▶ **Record extracts**
Segment Open

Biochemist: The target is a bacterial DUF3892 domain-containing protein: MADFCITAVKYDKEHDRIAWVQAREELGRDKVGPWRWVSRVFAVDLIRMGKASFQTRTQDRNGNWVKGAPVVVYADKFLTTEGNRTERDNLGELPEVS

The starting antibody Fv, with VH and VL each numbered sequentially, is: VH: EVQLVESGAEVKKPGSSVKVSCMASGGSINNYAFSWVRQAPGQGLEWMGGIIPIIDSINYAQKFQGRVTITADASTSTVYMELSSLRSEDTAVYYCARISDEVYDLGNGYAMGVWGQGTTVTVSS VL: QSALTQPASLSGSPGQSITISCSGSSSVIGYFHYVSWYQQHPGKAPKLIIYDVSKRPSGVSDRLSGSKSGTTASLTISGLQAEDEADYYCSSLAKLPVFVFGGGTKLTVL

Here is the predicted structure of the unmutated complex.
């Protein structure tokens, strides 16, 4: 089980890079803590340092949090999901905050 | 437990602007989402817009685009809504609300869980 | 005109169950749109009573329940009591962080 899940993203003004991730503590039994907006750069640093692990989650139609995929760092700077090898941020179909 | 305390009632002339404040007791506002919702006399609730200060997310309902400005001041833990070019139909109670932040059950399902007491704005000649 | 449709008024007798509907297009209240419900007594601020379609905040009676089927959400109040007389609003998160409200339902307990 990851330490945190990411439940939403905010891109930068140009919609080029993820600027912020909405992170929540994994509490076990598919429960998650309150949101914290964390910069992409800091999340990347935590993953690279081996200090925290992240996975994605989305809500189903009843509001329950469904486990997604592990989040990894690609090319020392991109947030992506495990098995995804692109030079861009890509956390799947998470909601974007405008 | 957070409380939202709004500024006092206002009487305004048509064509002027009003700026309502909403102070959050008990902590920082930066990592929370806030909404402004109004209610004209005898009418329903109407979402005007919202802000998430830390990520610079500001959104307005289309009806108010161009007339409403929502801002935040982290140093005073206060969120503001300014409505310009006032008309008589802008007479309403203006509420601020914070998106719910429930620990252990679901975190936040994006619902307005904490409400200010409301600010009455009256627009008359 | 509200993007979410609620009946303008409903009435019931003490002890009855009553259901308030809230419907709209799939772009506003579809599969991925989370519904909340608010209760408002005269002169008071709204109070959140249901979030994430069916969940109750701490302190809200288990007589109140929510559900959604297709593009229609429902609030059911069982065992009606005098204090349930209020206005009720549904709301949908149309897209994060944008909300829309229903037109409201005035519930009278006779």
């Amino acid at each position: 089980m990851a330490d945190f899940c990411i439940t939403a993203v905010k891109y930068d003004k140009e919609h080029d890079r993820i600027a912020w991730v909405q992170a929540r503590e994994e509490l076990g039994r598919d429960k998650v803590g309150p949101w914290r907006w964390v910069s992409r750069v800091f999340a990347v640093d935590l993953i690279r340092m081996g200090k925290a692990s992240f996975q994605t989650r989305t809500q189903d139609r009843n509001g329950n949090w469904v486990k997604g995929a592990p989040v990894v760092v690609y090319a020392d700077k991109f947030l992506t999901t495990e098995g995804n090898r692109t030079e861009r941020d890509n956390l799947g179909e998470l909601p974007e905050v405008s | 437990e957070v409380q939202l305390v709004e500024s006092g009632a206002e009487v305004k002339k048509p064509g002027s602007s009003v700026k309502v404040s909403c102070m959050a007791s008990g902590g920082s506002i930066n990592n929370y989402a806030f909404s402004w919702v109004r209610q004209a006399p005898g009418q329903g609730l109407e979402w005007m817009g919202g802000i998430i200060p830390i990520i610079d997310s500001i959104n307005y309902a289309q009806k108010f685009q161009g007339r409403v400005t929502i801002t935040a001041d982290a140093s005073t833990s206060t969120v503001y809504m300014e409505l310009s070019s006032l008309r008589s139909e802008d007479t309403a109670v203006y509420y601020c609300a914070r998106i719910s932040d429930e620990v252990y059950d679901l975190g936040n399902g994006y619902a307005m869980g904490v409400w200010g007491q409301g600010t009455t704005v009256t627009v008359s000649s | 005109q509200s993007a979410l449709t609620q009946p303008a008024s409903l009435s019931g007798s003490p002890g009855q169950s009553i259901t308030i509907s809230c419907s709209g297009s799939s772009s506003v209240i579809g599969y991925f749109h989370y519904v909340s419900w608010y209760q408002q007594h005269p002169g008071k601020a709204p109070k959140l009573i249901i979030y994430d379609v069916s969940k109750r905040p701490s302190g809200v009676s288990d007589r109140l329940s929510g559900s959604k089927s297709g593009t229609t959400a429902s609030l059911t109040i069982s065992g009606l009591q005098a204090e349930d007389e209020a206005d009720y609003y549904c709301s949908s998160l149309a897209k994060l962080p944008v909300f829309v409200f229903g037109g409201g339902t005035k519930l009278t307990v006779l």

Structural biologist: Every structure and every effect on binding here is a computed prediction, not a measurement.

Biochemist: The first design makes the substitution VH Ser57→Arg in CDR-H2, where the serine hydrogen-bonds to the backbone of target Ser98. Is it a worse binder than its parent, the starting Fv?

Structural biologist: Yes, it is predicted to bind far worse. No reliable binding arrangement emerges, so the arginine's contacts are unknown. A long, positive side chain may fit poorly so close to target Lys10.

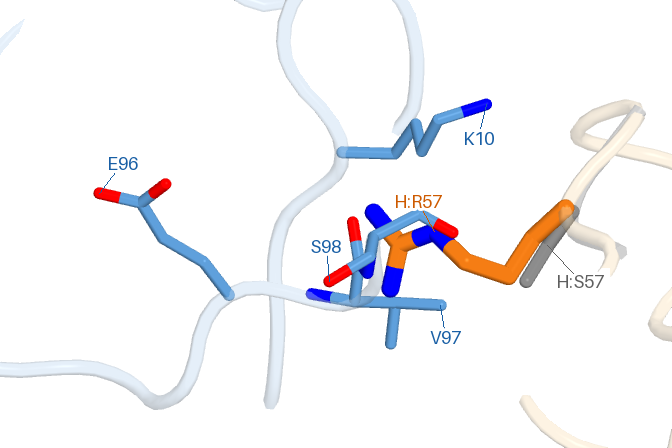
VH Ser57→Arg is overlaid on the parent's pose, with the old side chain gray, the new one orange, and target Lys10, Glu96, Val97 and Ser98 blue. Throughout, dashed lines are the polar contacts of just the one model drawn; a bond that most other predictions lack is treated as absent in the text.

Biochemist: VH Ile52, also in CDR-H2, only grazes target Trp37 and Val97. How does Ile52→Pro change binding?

Segment Closed

▶ **Assigned task**
Your copy should hold each line above exactly and no pictures at all.

▶ **Answer space**
Biochemist: The target is a bacterial DUF3892 domain-containing protein: MADFCITAVKYDKEHDRIAWVQAREELGRDKVGPWRWVSRVFAVDLIRMGKASFQTRTQDRNGNWVKGAPVVVYADKFLTTEGNRTERDNLGELPEVS

The starting antibody Fv, with VH and VL each numbered sequentially, is: VH: EVQLVESGAEVKKPGSSVKVSCMASGGSINNYAFSWVRQAPGQGLEWMGGIIPIIDSINYAQKFQGRVTITADASTSTVYMELSSLRSEDTAVYYCARISDEVYDLGNGYAMGVWGQGTTVTVSS VL: QSALTQPASLSGSPGQSITISCSGSSSVIGYFHYVSWYQQHPGKAPKLIIYDVSKRPSGVSDRLSGSKSGTTASLTISGLQAEDEADYYCSSLAKLPVFVFGGGTKLTVL

Here is the predicted structure of the unmutated complex.
């Protein structure tokens, strides 16, 4: 089980890079803590340092949090999901905050 | 437990602007989402817009685009809504609300869980 | 005109169950749109009573329940009591962080 899940993203003004991730503590039994907006750069640093692990989650139609995929760092700077090898941020179909 | 305390009632002339404040007791506002919702006399609730200060997310309902400005001041833990070019139909109670932040059950399902007491704005000649 | 449709008024007798509907297009209240419900007594601020379609905040009676089927959400109040007389609003998160409200339902307990 990851330490945190990411439940939403905010891109930068140009919609080029993820600027912020909405992170929540994994509490076990598919429960998650309150949101914290964390910069992409800091999340990347935590993953690279081996200090925290992240996975994605989305809500189903009843509001329950469904486990997604592990989040990894690609090319020392991109947030992506495990098995995804692109030079861009890509956390799947998470909601974007405008 | 957070409380939202709004500024006092206002009487305004048509064509002027009003700026309502909403102070959050008990902590920082930066990592929370806030909404402004109004209610004209005898009418329903109407979402005007919202802000998430830390990520610079500001959104307005289309009806108010161009007339409403929502801002935040982290140093005073206060969120503001300014409505310009006032008309008589802008007479309403203006509420601020914070998106719910429930620990252990679901975190936040994006619902307005904490409400200010409301600010009455009256627009008359 | 509200993007979410609620009946303008409903009435019931003490002890009855009553259901308030809230419907709209799939772009506003579809599969991925989370519904909340608010209760408002005269002169008071709204109070959140249901979030994430069916969940109750701490302190809200288990007589109140929510559900959604297709593009229609429902609030059911069982065992009606005098204090349930209020206005009720549904709301949908149309897209994060944008909300829309229903037109409201005035519930009278006779």
């Amino acid at each position: 089980m990851a330490d945190f899940c990411i439940t939403a993203v905010k891109y930068d003004k140009e919609h080029d890079r993820i600027a912020w991730v909405q992170a929540r503590e994994e509490l076990g039994r598919d429960k998650v803590g309150p949101w914290r907006w964390v910069s992409r750069v800091f999340a990347v640093d935590l993953i690279r340092m081996g200090k925290a692990s992240f996975q994605t989650r989305t809500q189903d139609r009843n509001g329950n949090w469904v486990k997604g995929a592990p989040v990894v760092v690609y090319a020392d700077k991109f947030l992506t999901t495990e098995g995804n090898r692109t030079e861009r941020d890509n956390l799947g179909e998470l909601p974007e905050v405008s | 437990e957070v409380q939202l305390v709004e500024s006092g009632a206002e009487v305004k002339k048509p064509g002027s602007s009003v700026k309502v404040s909403c102070m959050a007791s008990g902590g920082s506002i930066n990592n929370y989402a806030f909404s402004w919702v109004r209610q004209a006399p005898g009418q329903g609730l109407e979402w005007m817009g919202g802000i998430i200060p830390i990520i610079d997310s500001i959104n307005y309902a289309q009806k108010f685009q161009g007339r409403v400005t929502i801002t935040a001041d982290a140093s005073t833990s206060t969120v503001y809504m300014e409505l310009s070019s006032l008309r008589s139909e802008d007479t309403a109670v203006y509420y601020c609300a914070r998106i719910s932040d429930e620990v252990y059950d679901l975190g936040n399902g994006y619902a307005m869980g904490v409400w200010g007491q409301g600010t009455t704005v009256t627009v008359s000649s | 005109q509200s993007a979410l449709t609620q009946p303008a008024s409903l009435s019931g007798s003490p002890g009855q169950s009553i259901t308030i509907s809230c419907s709209g297009s799939s772009s506003v209240i579809g599969y991925f749109h989370y519904v909340s419900w608010y209760q408002q007594h005269p002169g008071k601020a709204p109070k959140l009573i249901i979030y994430d379609v069916s969940k109750r905040p701490s302190g809200v009676s288990d007589r109140l329940s929510g559900s959604k089927s297709g593009t229609t959400a429902s609030l059911t109040i069982s065992g009606l009591q005098a204090e349930d007389e209020a206005d009720y609003y549904c709301s949908s998160l149309a897209k994060l962080p944008v909300f829309v409200f229903g037109g409201g339902t005035k519930l009278t307990v006779l």

Structural biologist: Every structure and every effect on binding here is a computed prediction, not a measurement.

Biochemist: The first design makes the substitution VH Ser57→Arg in CDR-H2, where the serine hydrogen-bonds to the backbone of target Ser98. Is it a worse binder than its parent, the starting Fv?

Structural biologist: Yes, it is predicted to bind far worse. No reliable binding arrangement emerges, so the arginine's contacts are unknown. A long, positive side chain may fit poorly so close to target Lys10.

VH Ser57→Arg is overlaid on the parent's pose, with the old side chain gray, the new one orange, and target Lys10, Glu96, Val97 and Ser98 blue. Throughout, dashed lines are the polar contacts of just the one model drawn; a bond that most other predictions lack is treated as absent in the text.

Biochemist: VH Ile52, also in CDR-H2, only grazes target Trp37 and Val97. How does Ile52→Pro change binding?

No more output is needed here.